> [About this task]
Could you return all of the entries below exactly, minus the pictures?

> [Entries provided]
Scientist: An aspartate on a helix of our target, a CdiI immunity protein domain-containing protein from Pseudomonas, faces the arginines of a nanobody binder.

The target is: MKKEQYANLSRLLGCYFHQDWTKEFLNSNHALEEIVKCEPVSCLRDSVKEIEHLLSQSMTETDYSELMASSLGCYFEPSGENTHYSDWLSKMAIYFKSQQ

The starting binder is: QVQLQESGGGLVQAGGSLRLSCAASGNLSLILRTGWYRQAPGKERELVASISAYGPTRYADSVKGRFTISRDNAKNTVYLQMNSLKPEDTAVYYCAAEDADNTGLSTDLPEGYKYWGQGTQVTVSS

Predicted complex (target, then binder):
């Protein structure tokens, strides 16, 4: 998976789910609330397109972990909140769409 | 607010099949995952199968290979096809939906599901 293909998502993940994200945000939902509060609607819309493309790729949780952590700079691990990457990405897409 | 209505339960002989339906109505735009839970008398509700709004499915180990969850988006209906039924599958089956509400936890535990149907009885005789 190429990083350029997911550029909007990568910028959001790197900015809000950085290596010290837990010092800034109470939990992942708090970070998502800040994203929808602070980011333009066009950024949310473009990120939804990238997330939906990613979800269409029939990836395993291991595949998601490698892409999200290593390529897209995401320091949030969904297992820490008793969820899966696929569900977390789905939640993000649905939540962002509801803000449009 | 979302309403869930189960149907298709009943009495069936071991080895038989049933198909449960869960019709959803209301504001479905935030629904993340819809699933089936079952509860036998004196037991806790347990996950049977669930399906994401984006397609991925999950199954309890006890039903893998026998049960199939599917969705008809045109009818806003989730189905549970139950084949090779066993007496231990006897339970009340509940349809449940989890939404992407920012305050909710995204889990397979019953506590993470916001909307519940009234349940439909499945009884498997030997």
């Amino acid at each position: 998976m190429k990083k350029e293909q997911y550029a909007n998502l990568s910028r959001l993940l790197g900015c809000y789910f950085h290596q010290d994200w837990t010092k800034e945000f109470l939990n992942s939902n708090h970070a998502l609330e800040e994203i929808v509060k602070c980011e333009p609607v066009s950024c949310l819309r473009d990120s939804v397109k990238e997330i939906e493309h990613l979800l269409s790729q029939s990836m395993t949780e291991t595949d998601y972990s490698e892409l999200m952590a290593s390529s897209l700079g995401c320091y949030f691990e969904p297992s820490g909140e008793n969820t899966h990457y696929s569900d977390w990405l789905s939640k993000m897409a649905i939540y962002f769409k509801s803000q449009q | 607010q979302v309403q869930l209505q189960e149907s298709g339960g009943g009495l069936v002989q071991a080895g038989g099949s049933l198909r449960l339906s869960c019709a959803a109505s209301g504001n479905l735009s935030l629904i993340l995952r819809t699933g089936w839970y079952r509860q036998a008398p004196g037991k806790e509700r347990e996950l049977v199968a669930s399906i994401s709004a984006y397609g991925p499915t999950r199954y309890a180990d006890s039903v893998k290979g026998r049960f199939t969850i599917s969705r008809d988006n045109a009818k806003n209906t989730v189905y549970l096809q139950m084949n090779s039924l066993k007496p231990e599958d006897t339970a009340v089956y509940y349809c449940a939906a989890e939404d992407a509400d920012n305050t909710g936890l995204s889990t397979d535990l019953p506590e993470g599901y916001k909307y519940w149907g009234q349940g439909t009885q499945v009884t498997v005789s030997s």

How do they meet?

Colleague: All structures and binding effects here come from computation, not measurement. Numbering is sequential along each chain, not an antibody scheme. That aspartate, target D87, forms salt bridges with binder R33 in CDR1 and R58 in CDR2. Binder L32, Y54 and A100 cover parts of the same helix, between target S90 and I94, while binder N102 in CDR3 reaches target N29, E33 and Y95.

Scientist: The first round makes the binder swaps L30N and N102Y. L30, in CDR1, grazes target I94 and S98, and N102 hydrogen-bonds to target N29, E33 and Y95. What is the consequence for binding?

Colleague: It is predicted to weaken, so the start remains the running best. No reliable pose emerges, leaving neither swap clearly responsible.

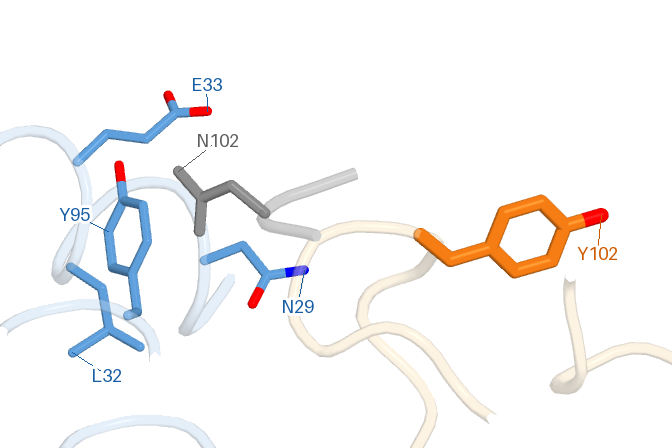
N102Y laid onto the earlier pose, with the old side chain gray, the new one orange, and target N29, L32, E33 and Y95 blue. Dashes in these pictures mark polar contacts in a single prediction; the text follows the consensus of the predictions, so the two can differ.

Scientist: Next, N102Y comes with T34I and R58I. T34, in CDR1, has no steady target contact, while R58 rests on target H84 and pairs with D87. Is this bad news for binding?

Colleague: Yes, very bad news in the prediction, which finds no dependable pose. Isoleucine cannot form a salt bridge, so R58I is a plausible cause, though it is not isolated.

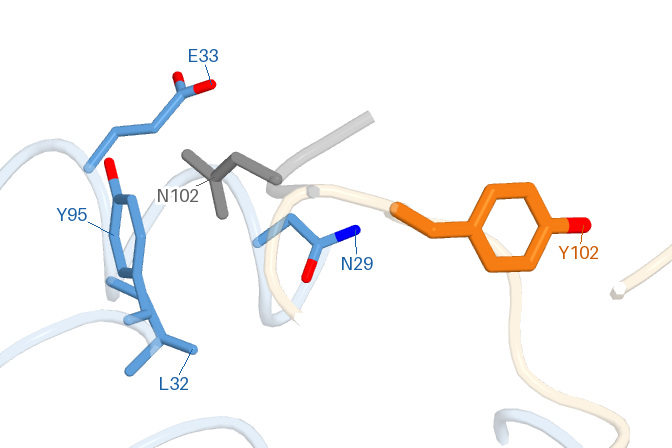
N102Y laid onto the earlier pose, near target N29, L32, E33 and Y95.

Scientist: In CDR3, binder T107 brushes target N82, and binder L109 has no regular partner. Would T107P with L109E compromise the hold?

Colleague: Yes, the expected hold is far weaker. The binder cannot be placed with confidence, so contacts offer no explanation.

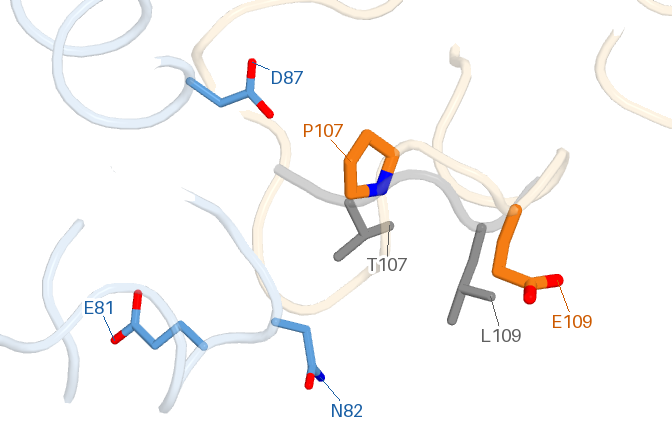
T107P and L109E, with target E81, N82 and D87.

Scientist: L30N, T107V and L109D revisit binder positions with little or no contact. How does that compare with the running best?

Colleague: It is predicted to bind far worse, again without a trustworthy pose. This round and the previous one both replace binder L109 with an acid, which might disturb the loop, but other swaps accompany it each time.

> [Written response]
Scientist: An aspartate on a helix of our target, a CdiI immunity protein domain-containing protein from Pseudomonas, faces the arginines of a nanobody binder.

The target is: MKKEQYANLSRLLGCYFHQDWTKEFLNSNHALEEIVKCEPVSCLRDSVKEIEHLLSQSMTETDYSELMASSLGCYFEPSGENTHYSDWLSKMAIYFKSQQ

The starting binder is: QVQLQESGGGLVQAGGSLRLSCAASGNLSLILRTGWYRQAPGKERELVASISAYGPTRYADSVKGRFTISRDNAKNTVYLQMNSLKPEDTAVYYCAAEDADNTGLSTDLPEGYKYWGQGTQVTVSS

Predicted complex (target, then binder):
């Protein structure tokens, strides 16, 4: 998976789910609330397109972990909140769409 | 607010099949995952199968290979096809939906599901 293909998502993940994200945000939902509060609607819309493309790729949780952590700079691990990457990405897409 | 209505339960002989339906109505735009839970008398509700709004499915180990969850988006209906039924599958089956509400936890535990149907009885005789 190429990083350029997911550029909007990568910028959001790197900015809000950085290596010290837990010092800034109470939990992942708090970070998502800040994203929808602070980011333009066009950024949310473009990120939804990238997330939906990613979800269409029939990836395993291991595949998601490698892409999200290593390529897209995401320091949030969904297992820490008793969820899966696929569900977390789905939640993000649905939540962002509801803000449009 | 979302309403869930189960149907298709009943009495069936071991080895038989049933198909449960869960019709959803209301504001479905935030629904993340819809699933089936079952509860036998004196037991806790347990996950049977669930399906994401984006397609991925999950199954309890006890039903893998026998049960199939599917969705008809045109009818806003989730189905549970139950084949090779066993007496231990006897339970009340509940349809449940989890939404992407920012305050909710995204889990397979019953506590993470916001909307519940009234349940439909499945009884498997030997």
């Amino acid at each position: 998976m190429k990083k350029e293909q997911y550029a909007n998502l990568s910028r959001l993940l790197g900015c809000y789910f950085h290596q010290d994200w837990t010092k800034e945000f109470l939990n992942s939902n708090h970070a998502l609330e800040e994203i929808v509060k602070c980011e333009p609607v066009s950024c949310l819309r473009d990120s939804v397109k990238e997330i939906e493309h990613l979800l269409s790729q029939s990836m395993t949780e291991t595949d998601y972990s490698e892409l999200m952590a290593s390529s897209l700079g995401c320091y949030f691990e969904p297992s820490g909140e008793n969820t899966h990457y696929s569900d977390w990405l789905s939640k993000m897409a649905i939540y962002f769409k509801s803000q449009q | 607010q979302v309403q869930l209505q189960e149907s298709g339960g009943g009495l069936v002989q071991a080895g038989g099949s049933l198909r449960l339906s869960c019709a959803a109505s209301g504001n479905l735009s935030l629904i993340l995952r819809t699933g089936w839970y079952r509860q036998a008398p004196g037991k806790e509700r347990e996950l049977v199968a669930s399906i994401s709004a984006y397609g991925p499915t999950r199954y309890a180990d006890s039903v893998k290979g026998r049960f199939t969850i599917s969705r008809d988006n045109a009818k806003n209906t989730v189905y549970l096809q139950m084949n090779s039924l066993k007496p231990e599958d006897t339970a009340v089956y509940y349809c449940a939906a989890e939404d992407a509400d920012n305050t909710g936890l995204s889990t397979d535990l019953p506590e993470g599901y916001k909307y519940w149907g009234q349940g439909t009885q499945v009884t498997v005789s030997s």

How do they meet?

Colleague: All structures and binding effects here come from computation, not measurement. Numbering is sequential along each chain, not an antibody scheme. That aspartate, target D87, forms salt bridges with binder R33 in CDR1 and R58 in CDR2. Binder L32, Y54 and A100 cover parts of the same helix, between target S90 and I94, while binder N102 in CDR3 reaches target N29, E33 and Y95.

Scientist: The first round makes the binder swaps L30N and N102Y. L30, in CDR1, grazes target I94 and S98, and N102 hydrogen-bonds to target N29, E33 and Y95. What is the consequence for binding?

Colleague: It is predicted to weaken, so the start remains the running best. No reliable pose emerges, leaving neither swap clearly responsible.

N102Y laid onto the earlier pose, with the old side chain gray, the new one orange, and target N29, L32, E33 and Y95 blue. Dashes in these pictures mark polar contacts in a single prediction; the text follows the consensus of the predictions, so the two can differ.

Scientist: Next, N102Y comes with T34I and R58I. T34, in CDR1, has no steady target contact, while R58 rests on target H84 and pairs with D87. Is this bad news for binding?

Colleague: Yes, very bad news in the prediction, which finds no dependable pose. Isoleucine cannot form a salt bridge, so R58I is a plausible cause, though it is not isolated.

N102Y laid onto the earlier pose, near target N29, L32, E33 and Y95.

Scientist: In CDR3, binder T107 brushes target N82, and binder L109 has no regular partner. Would T107P with L109E compromise the hold?

Colleague: Yes, the expected hold is far weaker. The binder cannot be placed with confidence, so contacts offer no explanation.

T107P and L109E, with target E81, N82 and D87.

Scientist: L30N, T107V and L109D revisit binder positions with little or no contact. How does that compare with the running best?

Colleague: It is predicted to bind far worse, again without a trustworthy pose. This round and the previous one both replace binder L109 with an acid, which might disturb the loop, but other swaps accompany it each time.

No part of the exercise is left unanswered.